1898年9月,正值戊戌變法期間,不久前剛辭職的伊藤博文訪華,順路去拜訪他一向欽佩的老對手李鴻章。




馬關議和的雙方代表再度相見,伊藤博文在表達敬意的同時,不忘諷刺李鴻章前兩年出使歐洲時推行的“聯俄製日”政策。




李鴻章對這位比自己小18歲的後輩則有著複雜的情緒,畢竟甲午戰爭和《馬關條約》給他留下奇恥大辱,李鴻章甚至發誓終身不履日地。




這是兩人的最後一次會晤。







▲李鴻章與伊藤博文。





三年後,李鴻章在代表清政府簽訂屈辱的《辛醜條約》後病重去世。

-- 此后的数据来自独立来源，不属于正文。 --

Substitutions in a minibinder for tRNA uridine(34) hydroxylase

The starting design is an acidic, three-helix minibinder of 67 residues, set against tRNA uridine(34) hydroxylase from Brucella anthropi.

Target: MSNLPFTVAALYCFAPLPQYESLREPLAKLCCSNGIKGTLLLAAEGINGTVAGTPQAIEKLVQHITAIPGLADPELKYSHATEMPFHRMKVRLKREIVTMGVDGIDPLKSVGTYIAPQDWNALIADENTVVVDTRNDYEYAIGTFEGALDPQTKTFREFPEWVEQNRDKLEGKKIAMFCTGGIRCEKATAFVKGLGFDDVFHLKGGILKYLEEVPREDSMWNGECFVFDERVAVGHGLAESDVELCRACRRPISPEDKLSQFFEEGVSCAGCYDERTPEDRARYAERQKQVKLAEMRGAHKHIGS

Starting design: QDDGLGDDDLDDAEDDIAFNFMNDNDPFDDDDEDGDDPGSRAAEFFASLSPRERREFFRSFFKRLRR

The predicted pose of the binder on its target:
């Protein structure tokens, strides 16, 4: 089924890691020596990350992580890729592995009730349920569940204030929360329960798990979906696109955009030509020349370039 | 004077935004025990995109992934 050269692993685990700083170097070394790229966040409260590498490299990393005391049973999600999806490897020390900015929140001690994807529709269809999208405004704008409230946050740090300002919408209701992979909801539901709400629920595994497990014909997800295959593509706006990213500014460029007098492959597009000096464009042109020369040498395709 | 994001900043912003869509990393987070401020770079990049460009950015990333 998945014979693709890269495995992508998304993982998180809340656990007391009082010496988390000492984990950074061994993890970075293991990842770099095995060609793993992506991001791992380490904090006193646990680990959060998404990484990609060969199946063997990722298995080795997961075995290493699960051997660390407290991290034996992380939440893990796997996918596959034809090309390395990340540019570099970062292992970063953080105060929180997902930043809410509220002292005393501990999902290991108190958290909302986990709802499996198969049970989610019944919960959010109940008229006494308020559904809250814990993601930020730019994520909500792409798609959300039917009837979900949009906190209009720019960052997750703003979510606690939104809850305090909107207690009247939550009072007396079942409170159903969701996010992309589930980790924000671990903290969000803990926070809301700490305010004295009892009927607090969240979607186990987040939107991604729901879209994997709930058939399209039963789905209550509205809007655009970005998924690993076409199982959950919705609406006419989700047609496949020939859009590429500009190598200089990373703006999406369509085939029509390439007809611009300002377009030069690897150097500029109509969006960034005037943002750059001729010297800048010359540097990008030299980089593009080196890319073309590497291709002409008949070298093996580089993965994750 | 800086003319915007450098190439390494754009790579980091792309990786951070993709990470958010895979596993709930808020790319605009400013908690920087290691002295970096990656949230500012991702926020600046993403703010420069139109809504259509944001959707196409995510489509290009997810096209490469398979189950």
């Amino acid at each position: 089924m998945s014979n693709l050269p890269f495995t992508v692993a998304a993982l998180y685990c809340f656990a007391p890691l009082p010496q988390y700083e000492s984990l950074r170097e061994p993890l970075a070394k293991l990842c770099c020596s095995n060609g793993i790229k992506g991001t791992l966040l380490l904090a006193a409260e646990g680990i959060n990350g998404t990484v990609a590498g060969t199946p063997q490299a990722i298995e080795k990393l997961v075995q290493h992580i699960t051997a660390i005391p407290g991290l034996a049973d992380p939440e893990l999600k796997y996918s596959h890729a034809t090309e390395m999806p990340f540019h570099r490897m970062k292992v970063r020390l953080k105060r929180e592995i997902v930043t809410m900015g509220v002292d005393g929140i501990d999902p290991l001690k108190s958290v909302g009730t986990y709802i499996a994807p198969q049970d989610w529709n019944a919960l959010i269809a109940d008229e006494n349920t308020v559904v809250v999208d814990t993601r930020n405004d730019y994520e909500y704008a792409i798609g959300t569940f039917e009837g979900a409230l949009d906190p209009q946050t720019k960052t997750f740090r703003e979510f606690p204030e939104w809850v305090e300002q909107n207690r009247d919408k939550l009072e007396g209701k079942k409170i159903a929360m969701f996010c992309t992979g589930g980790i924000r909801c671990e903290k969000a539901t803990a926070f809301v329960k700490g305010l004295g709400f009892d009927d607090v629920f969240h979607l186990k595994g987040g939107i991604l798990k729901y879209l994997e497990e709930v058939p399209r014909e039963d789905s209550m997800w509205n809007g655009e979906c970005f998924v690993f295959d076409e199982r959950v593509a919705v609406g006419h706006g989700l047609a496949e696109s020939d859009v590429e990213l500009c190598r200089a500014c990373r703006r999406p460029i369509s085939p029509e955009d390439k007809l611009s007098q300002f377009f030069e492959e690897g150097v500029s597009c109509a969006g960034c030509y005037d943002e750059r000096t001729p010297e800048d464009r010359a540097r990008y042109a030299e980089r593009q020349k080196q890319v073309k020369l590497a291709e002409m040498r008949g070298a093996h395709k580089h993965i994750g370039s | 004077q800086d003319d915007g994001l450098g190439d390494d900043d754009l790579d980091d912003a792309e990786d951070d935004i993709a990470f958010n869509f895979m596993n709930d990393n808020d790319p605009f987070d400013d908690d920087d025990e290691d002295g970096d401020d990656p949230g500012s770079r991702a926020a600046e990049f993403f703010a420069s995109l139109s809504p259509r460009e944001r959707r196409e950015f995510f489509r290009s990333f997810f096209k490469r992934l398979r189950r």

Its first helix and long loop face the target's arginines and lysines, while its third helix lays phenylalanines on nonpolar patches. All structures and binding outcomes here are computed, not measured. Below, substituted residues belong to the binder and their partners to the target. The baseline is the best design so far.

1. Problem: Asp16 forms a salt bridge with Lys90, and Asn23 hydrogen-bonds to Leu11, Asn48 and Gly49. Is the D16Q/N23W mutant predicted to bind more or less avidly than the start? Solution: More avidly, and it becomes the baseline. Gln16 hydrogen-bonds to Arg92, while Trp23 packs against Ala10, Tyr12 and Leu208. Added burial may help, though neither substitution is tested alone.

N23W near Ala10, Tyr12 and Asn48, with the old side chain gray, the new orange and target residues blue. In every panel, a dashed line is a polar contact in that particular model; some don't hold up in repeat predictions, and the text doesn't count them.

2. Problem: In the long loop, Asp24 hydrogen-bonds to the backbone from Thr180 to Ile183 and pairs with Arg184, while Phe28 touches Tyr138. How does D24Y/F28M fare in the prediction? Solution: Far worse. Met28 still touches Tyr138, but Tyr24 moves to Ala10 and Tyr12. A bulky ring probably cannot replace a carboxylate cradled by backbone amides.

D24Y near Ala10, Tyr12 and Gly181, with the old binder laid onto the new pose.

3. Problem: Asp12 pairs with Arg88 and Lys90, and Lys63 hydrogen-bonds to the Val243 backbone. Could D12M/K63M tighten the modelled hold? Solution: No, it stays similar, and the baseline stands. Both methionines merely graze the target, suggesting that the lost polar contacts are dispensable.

又過了八年,伊藤博文在出國訪問時遇刺身亡。




李鴻章和伊藤博文,一位是主持洋務運動的晚清中興名臣,一位是推動明治維新的日本首任首相,兩人相識二十年,在外交生涯中幾度交手,各自國家的命運卻大相徑庭。




隨著大清王朝日薄西山,日本帝國強勢崛起,同樣起步於19世紀60年代的洋務運動和明治維新,迎來了迥然不同的結局。






1







一說到晚清洋務派,很多人腦海裏自然而然就浮現出一連串熟悉的名字,比如中央以恭親王奕訢為首的皇室宗親,以及地方上以曾、左、李、張等為代表的漢族官員。




尤其是長期擔任直隸總督和北洋大臣的李鴻章,在洋務運動中幾乎是獨一檔的存在,創造了多個“中國第一”記錄,頭銜比《權力的遊戲》中的龍媽還長。




晚清規模最大的軍火工廠——江南製造總局、晚清海軍中實力最強的北洋水師,還有金陵機器製造局、開平礦務局、上海機器織布局和中國電報總局等等都出自李鴻章之手。




起初,中國沒有自己的航運業,隻能任由外國輪船囂張跋扈。




1872年,李鴻章一道奏折上去,就打造了近代中國第一家輪船航運企業——輪船招商局,分局遍布中國、東南亞。




在中國水域上,首次出現掛著招商局旗幟的中國商船與外國船隻並駕齊驅。招商局這個招牌至今仍在,還是世界企業500強。








▲輪船招商局舊址。




李鴻章為洋務運動兢兢業業,堪稱勞模。




可是,洋務派接過當年林則徐、魏源“師夷長技以製夷”的旗幟,卻仍無法挽救大清。




李鴻章的幕僚馬建忠已經提醒過他,西方之所以富強絕不是因為船堅炮利,而是因為先進的製度和文化,提出“講富者以護商會為本,求強者以得民心為要”。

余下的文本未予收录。